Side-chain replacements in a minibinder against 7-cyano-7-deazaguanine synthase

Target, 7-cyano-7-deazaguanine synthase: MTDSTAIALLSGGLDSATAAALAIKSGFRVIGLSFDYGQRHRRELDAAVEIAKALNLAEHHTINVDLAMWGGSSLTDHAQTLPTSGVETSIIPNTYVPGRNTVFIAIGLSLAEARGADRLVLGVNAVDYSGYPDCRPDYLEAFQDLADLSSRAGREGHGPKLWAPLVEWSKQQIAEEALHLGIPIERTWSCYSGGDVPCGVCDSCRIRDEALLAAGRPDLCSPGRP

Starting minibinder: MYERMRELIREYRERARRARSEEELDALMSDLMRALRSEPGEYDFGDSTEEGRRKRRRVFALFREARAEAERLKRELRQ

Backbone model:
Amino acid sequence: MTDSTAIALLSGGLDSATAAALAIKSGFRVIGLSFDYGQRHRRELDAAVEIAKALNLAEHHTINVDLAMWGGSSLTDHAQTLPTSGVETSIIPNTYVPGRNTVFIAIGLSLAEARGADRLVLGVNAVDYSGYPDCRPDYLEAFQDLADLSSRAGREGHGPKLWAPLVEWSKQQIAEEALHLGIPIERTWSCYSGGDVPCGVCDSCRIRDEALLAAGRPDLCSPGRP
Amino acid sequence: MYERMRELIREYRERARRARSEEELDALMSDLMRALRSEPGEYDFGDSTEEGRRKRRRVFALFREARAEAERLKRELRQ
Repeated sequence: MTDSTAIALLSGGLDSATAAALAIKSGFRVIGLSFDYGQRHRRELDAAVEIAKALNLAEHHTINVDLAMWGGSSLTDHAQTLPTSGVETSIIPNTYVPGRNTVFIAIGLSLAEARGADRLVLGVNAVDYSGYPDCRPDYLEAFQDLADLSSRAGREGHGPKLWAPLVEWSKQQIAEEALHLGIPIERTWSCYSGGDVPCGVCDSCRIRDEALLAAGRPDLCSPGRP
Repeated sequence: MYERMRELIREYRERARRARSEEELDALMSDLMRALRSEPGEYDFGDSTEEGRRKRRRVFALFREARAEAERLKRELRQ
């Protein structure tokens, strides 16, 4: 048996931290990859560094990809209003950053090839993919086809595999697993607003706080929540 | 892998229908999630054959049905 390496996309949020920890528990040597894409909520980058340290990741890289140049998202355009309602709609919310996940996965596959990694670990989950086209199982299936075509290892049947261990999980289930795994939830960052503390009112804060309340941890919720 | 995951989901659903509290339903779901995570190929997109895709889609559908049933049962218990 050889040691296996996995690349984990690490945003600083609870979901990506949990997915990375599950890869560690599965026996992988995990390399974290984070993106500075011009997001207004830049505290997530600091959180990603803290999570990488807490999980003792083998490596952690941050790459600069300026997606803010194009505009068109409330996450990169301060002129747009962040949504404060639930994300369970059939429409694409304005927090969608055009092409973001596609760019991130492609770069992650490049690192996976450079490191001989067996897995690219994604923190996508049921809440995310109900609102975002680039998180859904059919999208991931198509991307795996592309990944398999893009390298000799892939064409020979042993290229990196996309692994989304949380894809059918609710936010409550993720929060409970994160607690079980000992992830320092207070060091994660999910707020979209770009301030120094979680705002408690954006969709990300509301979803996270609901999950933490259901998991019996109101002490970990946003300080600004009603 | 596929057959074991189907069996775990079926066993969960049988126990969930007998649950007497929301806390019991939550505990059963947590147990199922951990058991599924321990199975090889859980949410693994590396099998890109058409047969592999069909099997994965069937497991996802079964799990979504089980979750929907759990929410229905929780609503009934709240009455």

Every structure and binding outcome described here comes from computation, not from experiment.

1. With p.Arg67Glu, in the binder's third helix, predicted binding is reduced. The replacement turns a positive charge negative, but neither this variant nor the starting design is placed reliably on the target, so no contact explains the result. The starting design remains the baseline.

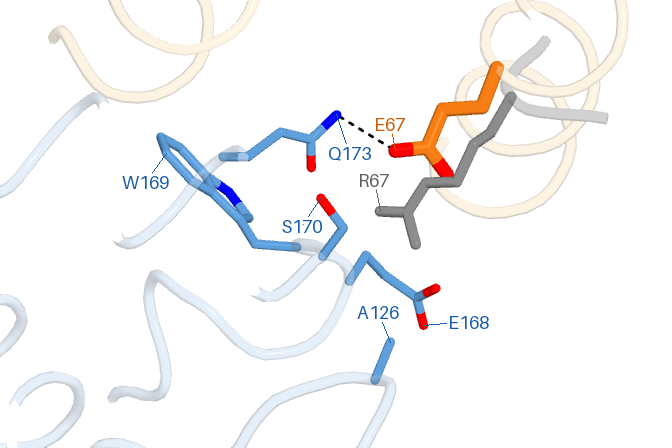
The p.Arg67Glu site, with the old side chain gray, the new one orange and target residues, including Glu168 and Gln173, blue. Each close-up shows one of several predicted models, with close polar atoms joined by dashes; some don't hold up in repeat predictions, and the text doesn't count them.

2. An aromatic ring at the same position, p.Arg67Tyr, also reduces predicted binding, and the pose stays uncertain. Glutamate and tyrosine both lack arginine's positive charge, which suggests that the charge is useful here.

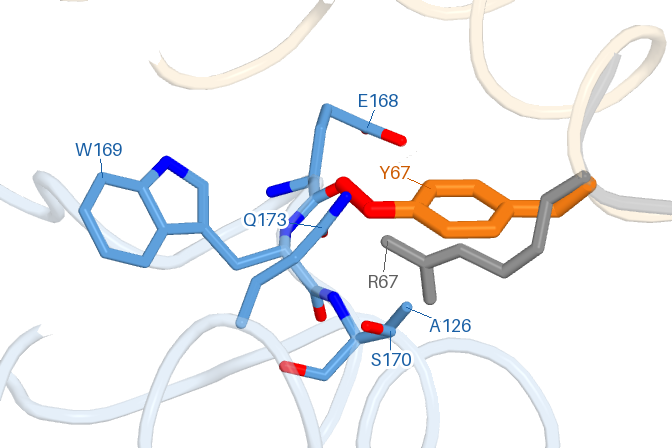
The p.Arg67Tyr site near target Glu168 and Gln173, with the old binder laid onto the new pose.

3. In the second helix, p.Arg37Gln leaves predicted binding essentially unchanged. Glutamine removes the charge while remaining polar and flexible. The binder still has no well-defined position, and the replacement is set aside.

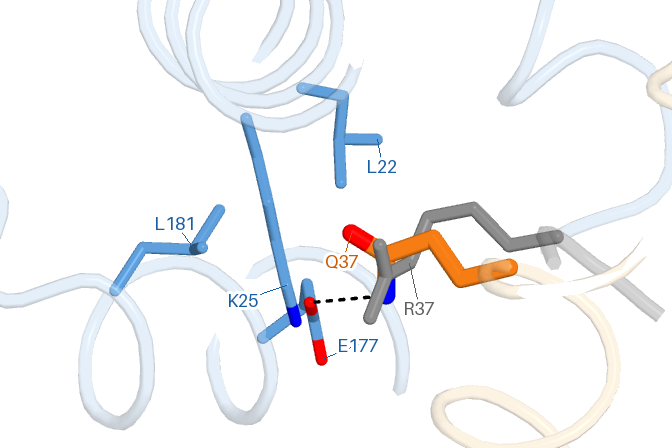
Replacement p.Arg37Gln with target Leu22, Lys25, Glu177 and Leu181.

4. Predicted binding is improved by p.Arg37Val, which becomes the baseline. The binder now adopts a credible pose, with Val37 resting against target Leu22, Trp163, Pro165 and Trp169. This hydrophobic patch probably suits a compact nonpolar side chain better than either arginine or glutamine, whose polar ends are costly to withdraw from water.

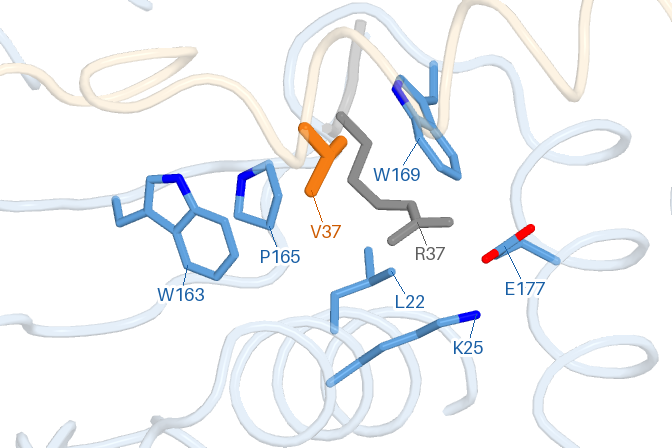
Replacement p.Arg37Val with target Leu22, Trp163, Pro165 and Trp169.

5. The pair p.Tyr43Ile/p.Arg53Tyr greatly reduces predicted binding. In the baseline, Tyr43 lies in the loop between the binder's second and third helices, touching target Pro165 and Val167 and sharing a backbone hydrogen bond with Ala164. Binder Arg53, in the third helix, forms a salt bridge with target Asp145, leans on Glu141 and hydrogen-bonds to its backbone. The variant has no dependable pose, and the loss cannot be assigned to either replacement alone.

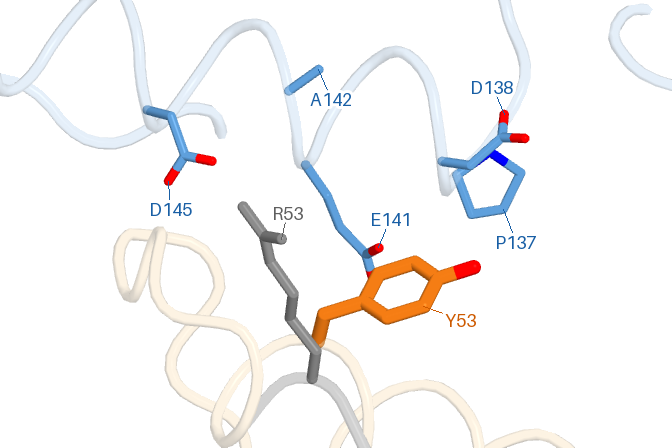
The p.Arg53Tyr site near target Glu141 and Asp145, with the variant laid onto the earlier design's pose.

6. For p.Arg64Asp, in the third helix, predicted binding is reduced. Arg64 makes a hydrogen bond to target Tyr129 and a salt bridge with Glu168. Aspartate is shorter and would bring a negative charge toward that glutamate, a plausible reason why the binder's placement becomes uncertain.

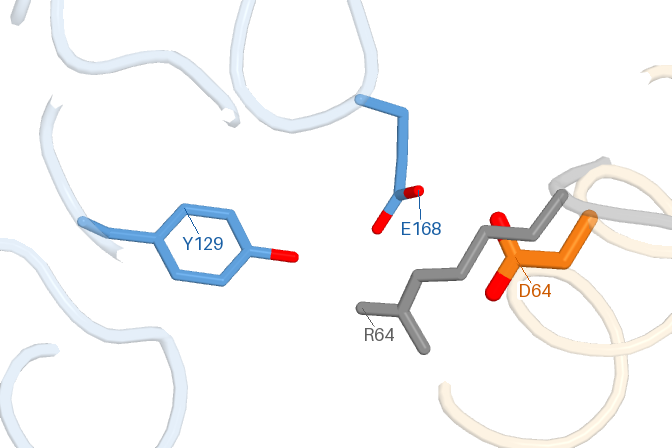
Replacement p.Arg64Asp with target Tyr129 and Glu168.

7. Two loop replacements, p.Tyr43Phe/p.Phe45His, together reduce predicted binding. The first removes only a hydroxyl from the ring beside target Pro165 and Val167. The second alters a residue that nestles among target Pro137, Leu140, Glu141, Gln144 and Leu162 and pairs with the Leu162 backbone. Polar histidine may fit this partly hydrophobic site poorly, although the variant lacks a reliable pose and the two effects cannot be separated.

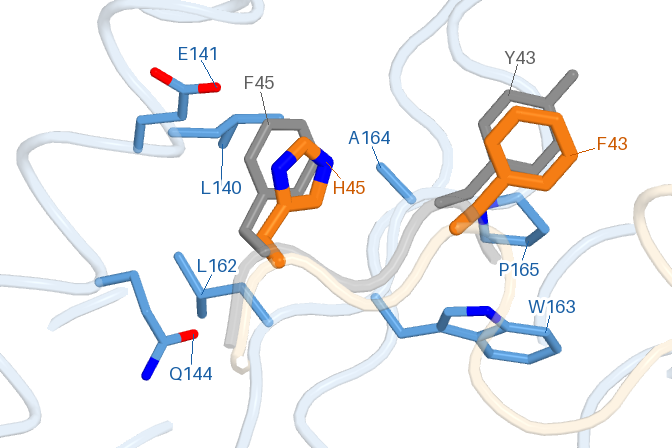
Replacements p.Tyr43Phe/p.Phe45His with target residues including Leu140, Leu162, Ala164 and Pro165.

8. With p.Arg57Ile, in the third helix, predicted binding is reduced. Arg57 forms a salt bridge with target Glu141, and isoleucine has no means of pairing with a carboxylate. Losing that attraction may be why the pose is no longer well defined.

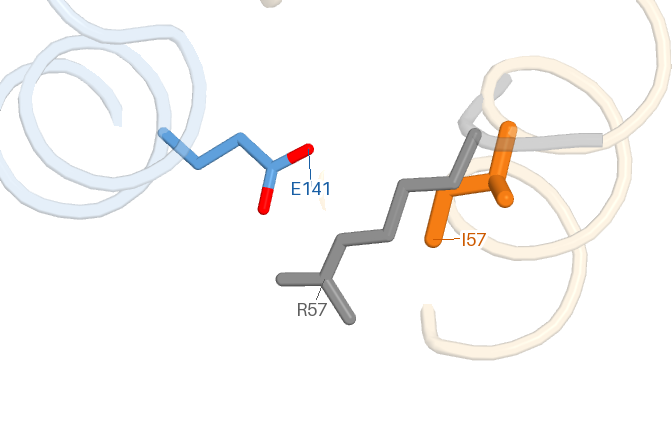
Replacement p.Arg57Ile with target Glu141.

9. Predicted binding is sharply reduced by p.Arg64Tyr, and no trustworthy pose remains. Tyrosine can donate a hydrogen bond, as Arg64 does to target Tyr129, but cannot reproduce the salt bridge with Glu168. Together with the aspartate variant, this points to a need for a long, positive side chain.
═══
Each line of the records that contains the string "near" must be copied.

The p.Arg67Tyr site near target Glu168 and Gln173, with the old binder laid onto the new pose.
The p.Arg53Tyr site near target Glu141 and Asp145, with the variant laid onto the earlier design's pose.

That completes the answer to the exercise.